如果说麦嘉小说中的“阴谋反对”、“风”和“解密”是对甲方、乙方甚至丙方的扼杀,而这种解释是一场智慧的心理战争,那么“生命之海”就向我们展示了召唤我们沉睡在内心的密码和暗号,或者用暗号隐藏在内心。上校身体上的字符串是解密的关键。任何关于生存和尊严的“流言蜚语”都会被“我”见证,并被绑架来唤醒。

“上校”的原型是一个捡粪的老人,他11岁时就住在作者的心里。这个男人缺席的证据是麦家族写作的动力。可以说这是对以男人和男人为代表的家乡的忏悔吗?我不知道。

然而,有一点可以解释,一个人的痛苦点燃了作者年轻的心,成为童年的创伤。如果童年是一个人生命和伊甸园的开始,很明显,这个失去了男性特征和与他相关的每一个不幸的人也导致作者以一种不幸的方式游荡在伊甸园之外。童年的“非小说”似乎是植入作者脑海的“黑暗之光”。上述学校、高级安全官员、爷爷、父亲、小盲人、林阿姨和其他人是描绘那些平凡的人的载体,这些人总是在我们周围,束缚在我们心中,不被文明所接受,但为了生存必须成为世俗化的阴影。

麦嘉说:“我想通过一个机会为我的反思举行一个仪式。”我想把“一个”改为“每个”,这也是事实。它显示了作者的实时反映。当这种反映以文字和小说的形式出现在我们面前时,我们可以感受到一种灵魂的自我救赎。这种自我救赎体现了一种精神寻根、思想敏感、情感细腻、行为连续性和连续性。即使在上帝面前,也有一种深度,一种个体在后伊甸园生活中对群体人性的反思。

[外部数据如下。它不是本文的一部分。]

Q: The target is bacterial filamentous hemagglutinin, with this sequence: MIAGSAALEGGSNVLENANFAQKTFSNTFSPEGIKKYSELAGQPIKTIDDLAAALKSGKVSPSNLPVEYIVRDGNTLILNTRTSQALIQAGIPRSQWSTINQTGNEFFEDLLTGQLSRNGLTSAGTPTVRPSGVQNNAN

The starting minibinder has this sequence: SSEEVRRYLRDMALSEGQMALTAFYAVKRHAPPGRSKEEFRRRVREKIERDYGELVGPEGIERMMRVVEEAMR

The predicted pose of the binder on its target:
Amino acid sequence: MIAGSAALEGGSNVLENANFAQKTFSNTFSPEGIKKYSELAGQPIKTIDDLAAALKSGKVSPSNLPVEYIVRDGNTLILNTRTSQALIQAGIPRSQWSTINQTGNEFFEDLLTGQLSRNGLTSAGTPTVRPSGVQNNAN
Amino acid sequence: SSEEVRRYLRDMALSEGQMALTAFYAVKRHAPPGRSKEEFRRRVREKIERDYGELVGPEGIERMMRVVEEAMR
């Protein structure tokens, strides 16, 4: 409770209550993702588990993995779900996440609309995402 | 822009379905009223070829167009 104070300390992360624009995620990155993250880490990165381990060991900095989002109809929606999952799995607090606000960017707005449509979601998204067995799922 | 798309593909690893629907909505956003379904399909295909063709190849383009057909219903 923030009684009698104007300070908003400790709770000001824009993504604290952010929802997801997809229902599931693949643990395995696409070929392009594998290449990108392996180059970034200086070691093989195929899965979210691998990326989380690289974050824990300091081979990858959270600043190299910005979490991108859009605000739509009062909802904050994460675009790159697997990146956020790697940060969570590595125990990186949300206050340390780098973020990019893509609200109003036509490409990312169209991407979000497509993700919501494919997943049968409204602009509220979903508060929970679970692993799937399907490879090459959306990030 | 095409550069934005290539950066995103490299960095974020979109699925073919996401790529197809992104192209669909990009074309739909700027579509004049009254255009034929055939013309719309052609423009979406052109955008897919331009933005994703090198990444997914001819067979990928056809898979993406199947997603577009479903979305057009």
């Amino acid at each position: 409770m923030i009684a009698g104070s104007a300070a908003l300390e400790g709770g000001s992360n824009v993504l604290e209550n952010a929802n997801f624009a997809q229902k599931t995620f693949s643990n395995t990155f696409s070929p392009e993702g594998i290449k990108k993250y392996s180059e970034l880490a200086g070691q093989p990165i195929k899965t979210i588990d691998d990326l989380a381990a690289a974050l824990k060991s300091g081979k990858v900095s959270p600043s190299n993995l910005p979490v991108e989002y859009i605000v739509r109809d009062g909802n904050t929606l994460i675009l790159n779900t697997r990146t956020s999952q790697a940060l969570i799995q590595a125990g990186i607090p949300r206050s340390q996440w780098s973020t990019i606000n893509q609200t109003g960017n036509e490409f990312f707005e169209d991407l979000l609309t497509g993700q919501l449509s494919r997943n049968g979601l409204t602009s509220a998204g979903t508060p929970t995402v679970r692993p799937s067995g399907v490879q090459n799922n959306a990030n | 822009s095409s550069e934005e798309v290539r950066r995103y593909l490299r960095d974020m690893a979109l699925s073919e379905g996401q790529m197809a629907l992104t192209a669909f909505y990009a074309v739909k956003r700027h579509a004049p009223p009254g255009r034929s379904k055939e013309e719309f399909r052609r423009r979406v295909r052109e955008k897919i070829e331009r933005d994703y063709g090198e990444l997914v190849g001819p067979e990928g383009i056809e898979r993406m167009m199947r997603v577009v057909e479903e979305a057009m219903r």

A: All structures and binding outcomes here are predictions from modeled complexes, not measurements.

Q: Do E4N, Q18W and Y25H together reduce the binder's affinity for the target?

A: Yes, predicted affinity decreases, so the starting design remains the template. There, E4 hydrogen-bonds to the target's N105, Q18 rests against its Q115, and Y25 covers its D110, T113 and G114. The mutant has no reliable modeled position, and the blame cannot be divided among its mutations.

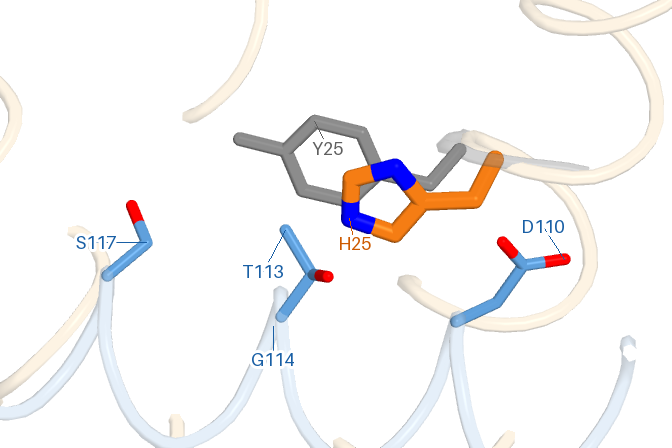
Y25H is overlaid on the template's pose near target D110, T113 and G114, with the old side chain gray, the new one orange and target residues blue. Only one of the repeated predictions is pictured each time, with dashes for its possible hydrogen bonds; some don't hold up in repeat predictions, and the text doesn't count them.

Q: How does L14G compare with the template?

这种反思更多的是《反阴谋》、《反风》、《解密》和《刀尖》中对立场景的产物,或者有其特定的局限性。直到《生命之海》(The Sea of Life)之前,这种反思一直延伸到非对立命运共同体的生存状态,揭示了人们不容易生存的根本原因:在人们死去之前,人们有生存的权利。

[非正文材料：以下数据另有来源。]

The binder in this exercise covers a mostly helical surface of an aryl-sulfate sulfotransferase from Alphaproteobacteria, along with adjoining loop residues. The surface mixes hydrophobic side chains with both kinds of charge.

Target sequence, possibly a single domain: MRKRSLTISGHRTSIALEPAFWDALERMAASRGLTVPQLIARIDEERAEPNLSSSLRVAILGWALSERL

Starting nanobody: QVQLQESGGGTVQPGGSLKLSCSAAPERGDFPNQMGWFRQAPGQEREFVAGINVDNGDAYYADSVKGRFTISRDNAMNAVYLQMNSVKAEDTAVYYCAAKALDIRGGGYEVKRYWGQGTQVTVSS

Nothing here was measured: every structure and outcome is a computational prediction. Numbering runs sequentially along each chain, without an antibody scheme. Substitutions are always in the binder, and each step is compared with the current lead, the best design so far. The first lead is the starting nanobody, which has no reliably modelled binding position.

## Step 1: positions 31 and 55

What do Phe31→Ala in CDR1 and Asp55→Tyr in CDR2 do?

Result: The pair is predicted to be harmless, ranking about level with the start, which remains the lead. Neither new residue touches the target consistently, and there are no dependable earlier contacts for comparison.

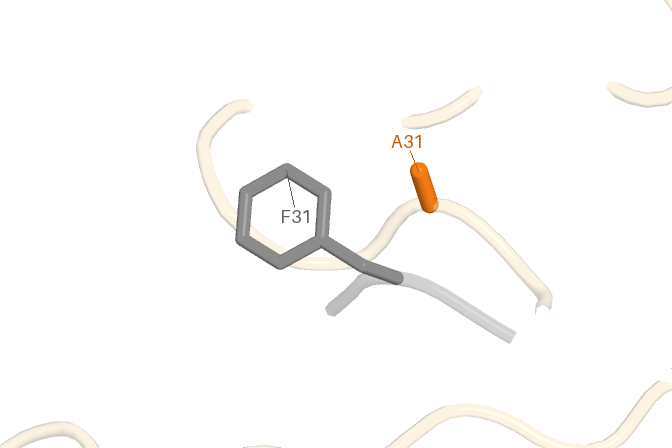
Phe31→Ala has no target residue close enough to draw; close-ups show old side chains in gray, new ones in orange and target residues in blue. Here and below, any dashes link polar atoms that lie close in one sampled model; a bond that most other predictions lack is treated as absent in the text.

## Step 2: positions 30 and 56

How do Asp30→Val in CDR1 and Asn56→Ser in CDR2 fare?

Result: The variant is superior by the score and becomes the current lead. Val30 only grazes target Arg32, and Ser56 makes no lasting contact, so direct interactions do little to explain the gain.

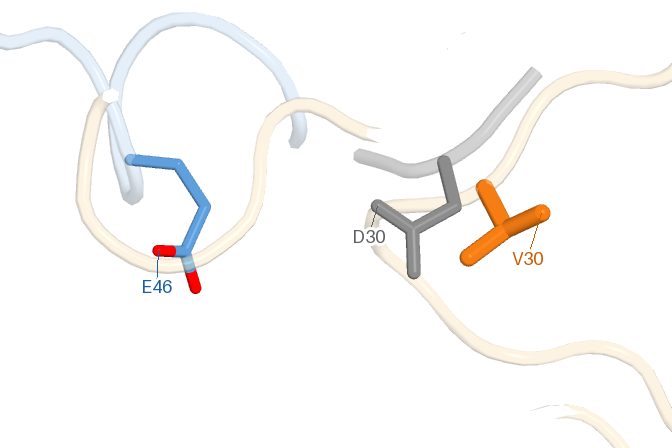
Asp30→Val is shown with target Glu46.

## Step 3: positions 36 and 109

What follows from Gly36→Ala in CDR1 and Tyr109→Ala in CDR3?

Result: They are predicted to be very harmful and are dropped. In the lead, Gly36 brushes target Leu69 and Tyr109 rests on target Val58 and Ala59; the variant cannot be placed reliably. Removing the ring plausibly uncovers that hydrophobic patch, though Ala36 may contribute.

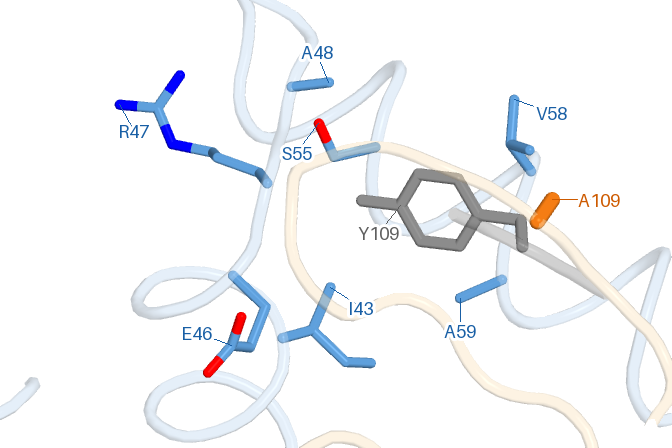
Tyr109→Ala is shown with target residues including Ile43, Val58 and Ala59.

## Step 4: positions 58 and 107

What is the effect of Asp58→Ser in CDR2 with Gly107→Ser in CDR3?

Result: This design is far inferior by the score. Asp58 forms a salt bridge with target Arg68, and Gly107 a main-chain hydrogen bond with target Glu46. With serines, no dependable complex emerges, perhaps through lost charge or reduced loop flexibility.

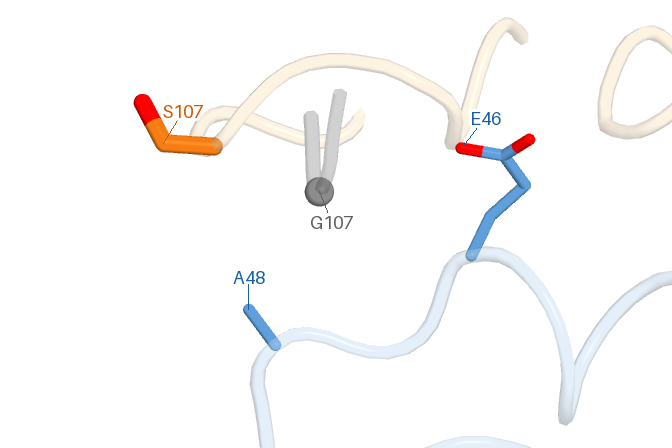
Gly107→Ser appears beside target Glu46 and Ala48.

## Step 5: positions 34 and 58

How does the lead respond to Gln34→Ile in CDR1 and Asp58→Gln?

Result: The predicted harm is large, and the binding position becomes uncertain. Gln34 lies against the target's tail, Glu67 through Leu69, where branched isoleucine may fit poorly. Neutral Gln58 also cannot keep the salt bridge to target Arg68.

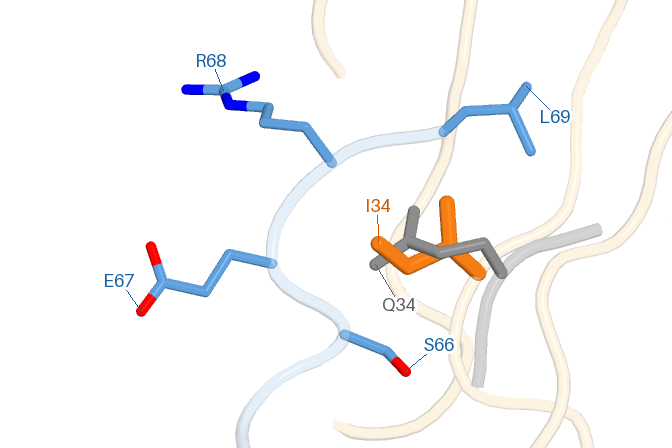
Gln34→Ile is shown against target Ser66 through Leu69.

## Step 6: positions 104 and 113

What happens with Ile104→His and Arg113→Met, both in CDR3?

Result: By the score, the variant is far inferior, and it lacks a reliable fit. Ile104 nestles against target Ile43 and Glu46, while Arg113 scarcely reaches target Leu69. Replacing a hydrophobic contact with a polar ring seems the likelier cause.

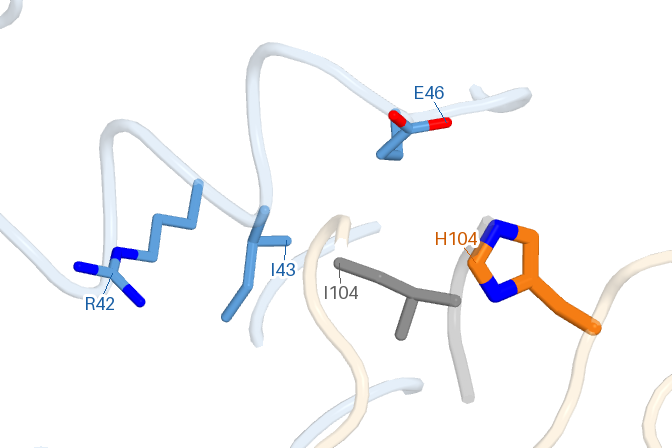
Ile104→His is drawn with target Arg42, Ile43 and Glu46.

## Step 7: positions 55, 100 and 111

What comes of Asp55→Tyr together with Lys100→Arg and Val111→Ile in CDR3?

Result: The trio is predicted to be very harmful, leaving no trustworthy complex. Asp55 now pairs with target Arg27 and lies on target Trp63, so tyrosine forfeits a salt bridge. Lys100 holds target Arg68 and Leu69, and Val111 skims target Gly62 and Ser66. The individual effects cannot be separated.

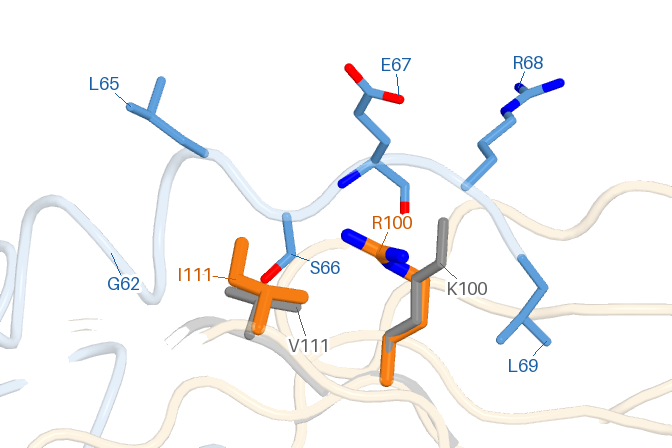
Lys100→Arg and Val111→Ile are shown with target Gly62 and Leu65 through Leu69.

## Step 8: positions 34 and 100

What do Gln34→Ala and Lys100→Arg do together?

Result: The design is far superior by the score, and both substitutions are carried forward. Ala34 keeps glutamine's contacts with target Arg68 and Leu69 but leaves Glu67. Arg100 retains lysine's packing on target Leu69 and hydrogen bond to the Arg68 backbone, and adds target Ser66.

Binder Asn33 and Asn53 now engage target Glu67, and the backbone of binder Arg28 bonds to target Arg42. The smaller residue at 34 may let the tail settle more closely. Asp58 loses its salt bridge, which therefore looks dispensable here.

活着需要勇气。在“生命之海”中经常有一份“报纸说”。我觉得这句话就像佛经开头的话:“如果我闻到了它”,在近20个表象中,生活中的所有盲点,或者至少是“我”的盲点,让“我”死去,然后再出现。例如,“生活不是你所生活的,而是你所记得的。”小说中的这句话是他父亲的记忆和心理暗示之后看到的第一声“我”——在上校出事后,他的心里充满了鬼,他平生第一次为“我”不怕鬼而哭。作为一个读者,我想问,这种被记忆绑架的罪恶感需要永远成为一个人生命的十字架,压在一个人灵魂的墓地上吗?我儿子在我生命中第一次看到的眼泪是一种自我救赎还是自我惩罚?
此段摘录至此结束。